Los días de lluvia en León no son multitud, aunque tampoco escasean como en otras latitudes. Ese cielo gris, que presagia a veces auténticas tormentas está no poco distante del orbayu que se da en otras latitudes del país de los leoneses.
Cuando la tormenta, previamente anunciada por no pocos truenos comienza, el aire impusa la lluvia con fuerza y son auténticas riadas las que surcan la capital obligando a carreras, prisas y atroplleos con tal de refugiarse durante unos minutos esperando a que escampe.
Es el aire, el viento, quien hace las tormentas en León un fenómeno peculiar.
Ese aire que, en medio de una temperatura que invita a abrigarse, provoca que el agua golpee caras, alce paraguas e impida un cómodo tránsito por las auténticas arterias leonesas.

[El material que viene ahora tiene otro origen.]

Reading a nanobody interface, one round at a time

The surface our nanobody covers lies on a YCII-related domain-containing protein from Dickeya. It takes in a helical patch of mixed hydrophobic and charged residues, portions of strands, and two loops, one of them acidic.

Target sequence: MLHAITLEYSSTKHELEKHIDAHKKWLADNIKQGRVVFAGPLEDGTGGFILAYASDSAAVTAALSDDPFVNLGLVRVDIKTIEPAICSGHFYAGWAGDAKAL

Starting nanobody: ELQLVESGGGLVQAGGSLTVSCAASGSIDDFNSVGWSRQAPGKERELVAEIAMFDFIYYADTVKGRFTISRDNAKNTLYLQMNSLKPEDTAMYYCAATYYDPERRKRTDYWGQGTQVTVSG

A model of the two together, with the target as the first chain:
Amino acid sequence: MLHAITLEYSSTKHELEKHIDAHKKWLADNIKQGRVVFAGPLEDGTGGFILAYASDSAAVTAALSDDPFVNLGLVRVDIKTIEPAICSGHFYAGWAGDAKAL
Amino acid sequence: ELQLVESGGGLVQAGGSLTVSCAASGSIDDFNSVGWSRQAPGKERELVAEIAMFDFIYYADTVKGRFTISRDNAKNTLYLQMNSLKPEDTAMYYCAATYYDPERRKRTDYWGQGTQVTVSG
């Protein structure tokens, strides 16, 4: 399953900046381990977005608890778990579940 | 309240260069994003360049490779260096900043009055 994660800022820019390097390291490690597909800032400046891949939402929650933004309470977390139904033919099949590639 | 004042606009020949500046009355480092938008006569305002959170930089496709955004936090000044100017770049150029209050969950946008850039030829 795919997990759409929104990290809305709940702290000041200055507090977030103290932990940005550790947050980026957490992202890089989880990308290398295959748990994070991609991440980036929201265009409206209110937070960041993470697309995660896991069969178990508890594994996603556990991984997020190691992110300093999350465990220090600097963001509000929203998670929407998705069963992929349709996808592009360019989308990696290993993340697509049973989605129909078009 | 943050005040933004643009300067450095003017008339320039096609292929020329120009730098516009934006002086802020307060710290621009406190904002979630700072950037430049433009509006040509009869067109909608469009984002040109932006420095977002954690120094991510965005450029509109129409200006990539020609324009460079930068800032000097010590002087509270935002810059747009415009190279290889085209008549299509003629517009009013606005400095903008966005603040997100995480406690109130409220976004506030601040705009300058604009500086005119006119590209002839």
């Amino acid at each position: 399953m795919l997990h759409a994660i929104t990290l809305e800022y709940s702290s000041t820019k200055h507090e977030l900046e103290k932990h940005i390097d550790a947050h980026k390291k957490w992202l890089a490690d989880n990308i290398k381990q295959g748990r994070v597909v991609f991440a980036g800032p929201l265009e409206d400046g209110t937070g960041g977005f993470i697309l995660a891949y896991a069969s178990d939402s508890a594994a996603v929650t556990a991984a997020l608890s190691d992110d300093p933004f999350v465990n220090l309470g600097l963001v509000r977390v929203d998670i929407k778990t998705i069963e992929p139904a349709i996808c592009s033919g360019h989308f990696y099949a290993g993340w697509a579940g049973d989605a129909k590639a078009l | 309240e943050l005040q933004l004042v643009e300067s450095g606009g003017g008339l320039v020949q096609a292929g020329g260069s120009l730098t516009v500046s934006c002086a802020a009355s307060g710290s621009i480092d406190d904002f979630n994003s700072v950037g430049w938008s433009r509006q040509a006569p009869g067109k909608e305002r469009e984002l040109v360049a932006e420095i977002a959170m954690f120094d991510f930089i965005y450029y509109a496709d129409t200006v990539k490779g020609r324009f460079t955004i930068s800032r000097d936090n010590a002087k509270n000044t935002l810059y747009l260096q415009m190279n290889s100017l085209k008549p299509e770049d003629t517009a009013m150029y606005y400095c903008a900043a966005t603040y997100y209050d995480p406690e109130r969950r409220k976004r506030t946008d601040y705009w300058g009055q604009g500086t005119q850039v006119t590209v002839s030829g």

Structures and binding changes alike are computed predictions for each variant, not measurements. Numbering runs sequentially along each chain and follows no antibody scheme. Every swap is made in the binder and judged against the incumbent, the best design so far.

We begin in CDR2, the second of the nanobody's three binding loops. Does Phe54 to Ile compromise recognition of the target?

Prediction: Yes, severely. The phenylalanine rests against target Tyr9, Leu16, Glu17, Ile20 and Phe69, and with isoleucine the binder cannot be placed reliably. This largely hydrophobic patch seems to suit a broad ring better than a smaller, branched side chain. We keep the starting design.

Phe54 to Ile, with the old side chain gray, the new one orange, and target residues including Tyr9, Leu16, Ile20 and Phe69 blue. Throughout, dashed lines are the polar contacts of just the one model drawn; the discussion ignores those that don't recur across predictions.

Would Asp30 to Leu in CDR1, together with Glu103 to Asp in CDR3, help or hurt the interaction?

Cuando en León llueve, cuando en León diluvia, parece que el fuego cegador de Sodoma y Gomorra cae sobre una ciudad desierta en la que nadie mira atrás, algo infrecuente en los leoneses, tan habituados a vivir de pasadas glorias en lugar de pensar en venturosos futuros.

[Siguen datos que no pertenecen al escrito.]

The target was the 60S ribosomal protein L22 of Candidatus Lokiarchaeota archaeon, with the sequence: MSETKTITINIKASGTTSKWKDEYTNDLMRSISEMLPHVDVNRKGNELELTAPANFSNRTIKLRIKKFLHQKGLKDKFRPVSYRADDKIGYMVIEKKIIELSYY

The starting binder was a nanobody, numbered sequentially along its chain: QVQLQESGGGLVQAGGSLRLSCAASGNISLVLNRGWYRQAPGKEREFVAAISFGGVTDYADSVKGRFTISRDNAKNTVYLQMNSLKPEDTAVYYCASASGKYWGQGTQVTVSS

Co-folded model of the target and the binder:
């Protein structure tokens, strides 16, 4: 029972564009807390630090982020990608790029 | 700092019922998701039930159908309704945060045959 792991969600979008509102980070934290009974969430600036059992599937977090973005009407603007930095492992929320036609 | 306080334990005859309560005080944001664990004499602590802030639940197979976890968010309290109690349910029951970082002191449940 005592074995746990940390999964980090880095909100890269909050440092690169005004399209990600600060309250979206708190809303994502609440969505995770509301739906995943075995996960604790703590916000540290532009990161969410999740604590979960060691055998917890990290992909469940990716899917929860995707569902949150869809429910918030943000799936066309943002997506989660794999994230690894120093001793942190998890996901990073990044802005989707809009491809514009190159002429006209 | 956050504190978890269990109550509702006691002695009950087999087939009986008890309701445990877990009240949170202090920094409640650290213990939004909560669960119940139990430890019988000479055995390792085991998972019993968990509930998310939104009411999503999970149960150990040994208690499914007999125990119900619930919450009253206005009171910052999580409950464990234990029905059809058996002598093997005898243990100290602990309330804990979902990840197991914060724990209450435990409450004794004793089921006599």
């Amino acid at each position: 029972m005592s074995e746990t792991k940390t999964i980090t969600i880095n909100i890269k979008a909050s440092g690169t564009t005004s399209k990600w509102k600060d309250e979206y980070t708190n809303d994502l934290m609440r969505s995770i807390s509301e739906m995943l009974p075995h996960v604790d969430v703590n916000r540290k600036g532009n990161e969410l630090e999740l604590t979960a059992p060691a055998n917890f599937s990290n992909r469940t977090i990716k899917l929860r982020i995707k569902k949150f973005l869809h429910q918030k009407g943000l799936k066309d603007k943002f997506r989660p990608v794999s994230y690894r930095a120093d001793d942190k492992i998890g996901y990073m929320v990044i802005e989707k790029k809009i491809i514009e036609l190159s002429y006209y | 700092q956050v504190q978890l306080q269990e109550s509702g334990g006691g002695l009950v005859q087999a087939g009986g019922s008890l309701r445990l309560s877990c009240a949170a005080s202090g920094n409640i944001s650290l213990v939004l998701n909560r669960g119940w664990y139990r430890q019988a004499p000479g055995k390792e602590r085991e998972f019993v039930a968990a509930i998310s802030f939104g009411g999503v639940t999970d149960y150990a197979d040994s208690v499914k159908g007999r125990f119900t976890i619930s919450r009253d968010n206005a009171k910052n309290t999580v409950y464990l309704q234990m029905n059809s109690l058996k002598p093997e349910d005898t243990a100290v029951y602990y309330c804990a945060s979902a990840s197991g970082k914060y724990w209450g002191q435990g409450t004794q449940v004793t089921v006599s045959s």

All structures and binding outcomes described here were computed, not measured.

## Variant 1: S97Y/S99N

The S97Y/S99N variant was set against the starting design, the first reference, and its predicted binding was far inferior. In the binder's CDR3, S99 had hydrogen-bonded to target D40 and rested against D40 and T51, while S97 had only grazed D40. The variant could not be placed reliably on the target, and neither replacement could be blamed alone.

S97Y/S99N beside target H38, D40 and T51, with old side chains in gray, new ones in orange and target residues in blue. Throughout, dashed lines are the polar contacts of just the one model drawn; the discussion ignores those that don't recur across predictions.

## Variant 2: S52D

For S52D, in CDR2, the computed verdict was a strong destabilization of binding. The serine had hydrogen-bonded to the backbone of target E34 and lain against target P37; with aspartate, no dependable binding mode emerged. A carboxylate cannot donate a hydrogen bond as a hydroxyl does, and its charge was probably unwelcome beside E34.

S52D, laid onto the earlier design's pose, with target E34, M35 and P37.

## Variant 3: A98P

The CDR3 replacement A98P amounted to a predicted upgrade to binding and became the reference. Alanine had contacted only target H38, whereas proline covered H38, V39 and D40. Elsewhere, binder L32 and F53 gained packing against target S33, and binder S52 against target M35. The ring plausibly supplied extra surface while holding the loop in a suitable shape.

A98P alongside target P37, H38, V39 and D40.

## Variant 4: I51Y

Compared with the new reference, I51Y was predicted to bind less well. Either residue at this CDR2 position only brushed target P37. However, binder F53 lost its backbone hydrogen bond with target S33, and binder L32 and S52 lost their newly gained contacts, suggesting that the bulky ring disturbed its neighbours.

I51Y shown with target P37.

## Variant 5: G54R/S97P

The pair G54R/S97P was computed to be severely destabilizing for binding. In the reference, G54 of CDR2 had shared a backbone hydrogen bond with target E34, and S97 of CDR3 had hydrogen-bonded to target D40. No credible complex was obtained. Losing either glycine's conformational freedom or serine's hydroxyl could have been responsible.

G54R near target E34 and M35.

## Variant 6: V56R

La lluvia cambia a León, cambia sus tonalidades, sus olores y sus ruidos. hace que surjan nuevas esencias que nos transportan al pueblín, a ese recóndito pedazo de tierra cerca de las montañas, de los ríos y de los valles en los que pasamos los leoneses gran parte de nuestras vidas, o al menos de los mejores momentos vividos en ellas.
La lluvia lo cambia todo, muchas veces desde detrás de ese cristal tras el que los leoneses pasamos la vida mirando ensimismados cómo el vacío llena nuestras calles.
Y de repente todo para, el sol reaparece, y con el el trajín habitual de una ciudad que parece volver a la vida… aunque cada vez menos.
Cada vez el cambio de la pasividad y tranquilidad al bullicio es menor, cada vez son menos las personas que vuelven a la normalidad, que devuelven la ciudad a la normalidad.
Hasta que un día, quizás no demasiado lejano, León no sufra ningún cambio tras la tormenta, y los olores, sonidos y estampas sean similares tras una tormenta.